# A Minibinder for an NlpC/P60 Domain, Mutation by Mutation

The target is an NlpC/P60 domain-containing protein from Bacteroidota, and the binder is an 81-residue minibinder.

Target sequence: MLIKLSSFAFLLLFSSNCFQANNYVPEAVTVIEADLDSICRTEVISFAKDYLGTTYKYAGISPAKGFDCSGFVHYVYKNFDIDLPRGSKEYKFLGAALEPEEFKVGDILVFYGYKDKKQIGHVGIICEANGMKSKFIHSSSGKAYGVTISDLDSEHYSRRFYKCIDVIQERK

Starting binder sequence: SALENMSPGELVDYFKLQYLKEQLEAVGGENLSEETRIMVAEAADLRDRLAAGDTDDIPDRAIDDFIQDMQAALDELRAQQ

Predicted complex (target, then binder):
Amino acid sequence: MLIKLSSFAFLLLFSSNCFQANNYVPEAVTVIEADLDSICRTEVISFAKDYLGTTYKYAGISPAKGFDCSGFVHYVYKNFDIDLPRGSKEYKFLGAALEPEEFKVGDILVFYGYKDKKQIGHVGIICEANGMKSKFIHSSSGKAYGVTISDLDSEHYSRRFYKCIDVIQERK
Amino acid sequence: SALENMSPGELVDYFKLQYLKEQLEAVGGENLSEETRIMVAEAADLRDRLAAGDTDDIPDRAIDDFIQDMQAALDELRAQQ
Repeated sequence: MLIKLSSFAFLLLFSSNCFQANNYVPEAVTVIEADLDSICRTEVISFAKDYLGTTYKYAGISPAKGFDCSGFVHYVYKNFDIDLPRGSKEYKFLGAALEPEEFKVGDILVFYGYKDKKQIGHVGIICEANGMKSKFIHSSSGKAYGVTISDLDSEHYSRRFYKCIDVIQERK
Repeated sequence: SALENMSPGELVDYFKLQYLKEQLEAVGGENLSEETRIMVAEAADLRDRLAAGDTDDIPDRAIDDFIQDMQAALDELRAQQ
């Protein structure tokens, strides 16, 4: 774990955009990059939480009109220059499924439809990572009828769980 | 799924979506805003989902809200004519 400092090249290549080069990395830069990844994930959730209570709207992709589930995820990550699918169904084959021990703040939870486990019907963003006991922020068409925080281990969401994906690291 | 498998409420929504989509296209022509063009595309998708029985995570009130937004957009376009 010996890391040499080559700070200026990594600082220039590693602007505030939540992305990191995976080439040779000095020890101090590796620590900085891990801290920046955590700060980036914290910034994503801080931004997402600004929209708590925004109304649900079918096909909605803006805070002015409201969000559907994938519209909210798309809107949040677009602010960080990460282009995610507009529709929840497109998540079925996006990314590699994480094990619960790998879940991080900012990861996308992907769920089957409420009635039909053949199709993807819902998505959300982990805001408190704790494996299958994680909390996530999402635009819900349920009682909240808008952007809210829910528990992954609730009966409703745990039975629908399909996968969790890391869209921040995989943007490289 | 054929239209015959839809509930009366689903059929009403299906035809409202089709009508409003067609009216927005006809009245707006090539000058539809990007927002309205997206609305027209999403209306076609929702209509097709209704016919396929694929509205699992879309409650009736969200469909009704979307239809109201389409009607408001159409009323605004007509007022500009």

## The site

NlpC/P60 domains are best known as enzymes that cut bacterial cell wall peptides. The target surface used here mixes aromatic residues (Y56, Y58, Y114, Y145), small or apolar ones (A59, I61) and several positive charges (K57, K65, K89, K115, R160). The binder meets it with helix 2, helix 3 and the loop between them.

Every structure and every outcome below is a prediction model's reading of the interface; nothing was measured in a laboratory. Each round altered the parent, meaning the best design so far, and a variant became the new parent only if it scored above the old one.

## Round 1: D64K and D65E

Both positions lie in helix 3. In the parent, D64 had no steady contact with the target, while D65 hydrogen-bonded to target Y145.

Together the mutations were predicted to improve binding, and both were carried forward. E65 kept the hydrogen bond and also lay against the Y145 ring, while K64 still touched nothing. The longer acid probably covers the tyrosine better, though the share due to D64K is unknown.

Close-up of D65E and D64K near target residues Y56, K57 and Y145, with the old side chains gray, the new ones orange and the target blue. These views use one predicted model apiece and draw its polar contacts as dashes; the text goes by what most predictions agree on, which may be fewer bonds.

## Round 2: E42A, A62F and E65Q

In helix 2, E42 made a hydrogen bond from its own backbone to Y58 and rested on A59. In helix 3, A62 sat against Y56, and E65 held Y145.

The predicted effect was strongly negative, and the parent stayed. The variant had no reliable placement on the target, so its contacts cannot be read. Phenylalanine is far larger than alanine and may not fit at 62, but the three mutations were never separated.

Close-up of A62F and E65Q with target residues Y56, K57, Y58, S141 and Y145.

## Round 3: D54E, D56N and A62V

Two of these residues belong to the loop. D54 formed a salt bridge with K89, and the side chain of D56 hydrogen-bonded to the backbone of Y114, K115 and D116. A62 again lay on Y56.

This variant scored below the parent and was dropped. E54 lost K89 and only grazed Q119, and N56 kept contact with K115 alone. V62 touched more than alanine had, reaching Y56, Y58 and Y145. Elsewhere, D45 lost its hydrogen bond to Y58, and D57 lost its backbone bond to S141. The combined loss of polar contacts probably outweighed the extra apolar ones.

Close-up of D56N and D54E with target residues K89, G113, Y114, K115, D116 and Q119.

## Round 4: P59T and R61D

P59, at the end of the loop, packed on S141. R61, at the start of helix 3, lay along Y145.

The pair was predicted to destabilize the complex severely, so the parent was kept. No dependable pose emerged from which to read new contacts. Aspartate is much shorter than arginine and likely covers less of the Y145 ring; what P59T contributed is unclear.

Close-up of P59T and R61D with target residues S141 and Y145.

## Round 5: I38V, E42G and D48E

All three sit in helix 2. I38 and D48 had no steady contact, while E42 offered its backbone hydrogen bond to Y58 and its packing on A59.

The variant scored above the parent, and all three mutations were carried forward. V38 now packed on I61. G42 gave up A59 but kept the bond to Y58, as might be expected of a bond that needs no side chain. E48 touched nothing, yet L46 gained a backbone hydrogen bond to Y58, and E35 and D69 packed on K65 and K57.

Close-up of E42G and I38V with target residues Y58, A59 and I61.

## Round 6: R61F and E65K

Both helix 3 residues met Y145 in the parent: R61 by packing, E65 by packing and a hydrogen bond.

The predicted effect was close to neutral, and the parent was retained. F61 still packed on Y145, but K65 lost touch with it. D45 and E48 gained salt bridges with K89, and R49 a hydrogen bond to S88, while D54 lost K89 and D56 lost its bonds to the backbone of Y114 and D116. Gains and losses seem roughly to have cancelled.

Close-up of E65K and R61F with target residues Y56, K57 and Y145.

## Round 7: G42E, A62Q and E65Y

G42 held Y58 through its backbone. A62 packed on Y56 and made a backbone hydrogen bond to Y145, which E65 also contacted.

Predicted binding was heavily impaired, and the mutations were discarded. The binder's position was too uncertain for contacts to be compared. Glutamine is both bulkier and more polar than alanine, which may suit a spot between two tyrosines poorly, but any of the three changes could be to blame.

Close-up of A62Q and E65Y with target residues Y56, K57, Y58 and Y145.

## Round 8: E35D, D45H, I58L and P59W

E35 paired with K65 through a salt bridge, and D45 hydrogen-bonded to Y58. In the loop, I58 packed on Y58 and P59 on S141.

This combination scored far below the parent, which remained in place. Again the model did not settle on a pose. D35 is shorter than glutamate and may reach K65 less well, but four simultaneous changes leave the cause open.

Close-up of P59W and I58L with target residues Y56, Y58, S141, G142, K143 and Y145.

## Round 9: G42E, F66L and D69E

++++++++

- **Task**
Could you set down, exactly as written, the lines above between the one holding "## Round 8: E35D, D45H, I58L and P59W" and the one holding "E35 paired with", inclusive, and nothing more?

- **Solved exercise**
## Round 8: E35D, D45H, I58L and P59W

E35 paired with K65 through a salt bridge, and D45 hydrogen-bonded to Y58. In the loop, I58 packed on Y58 and P59 on S141.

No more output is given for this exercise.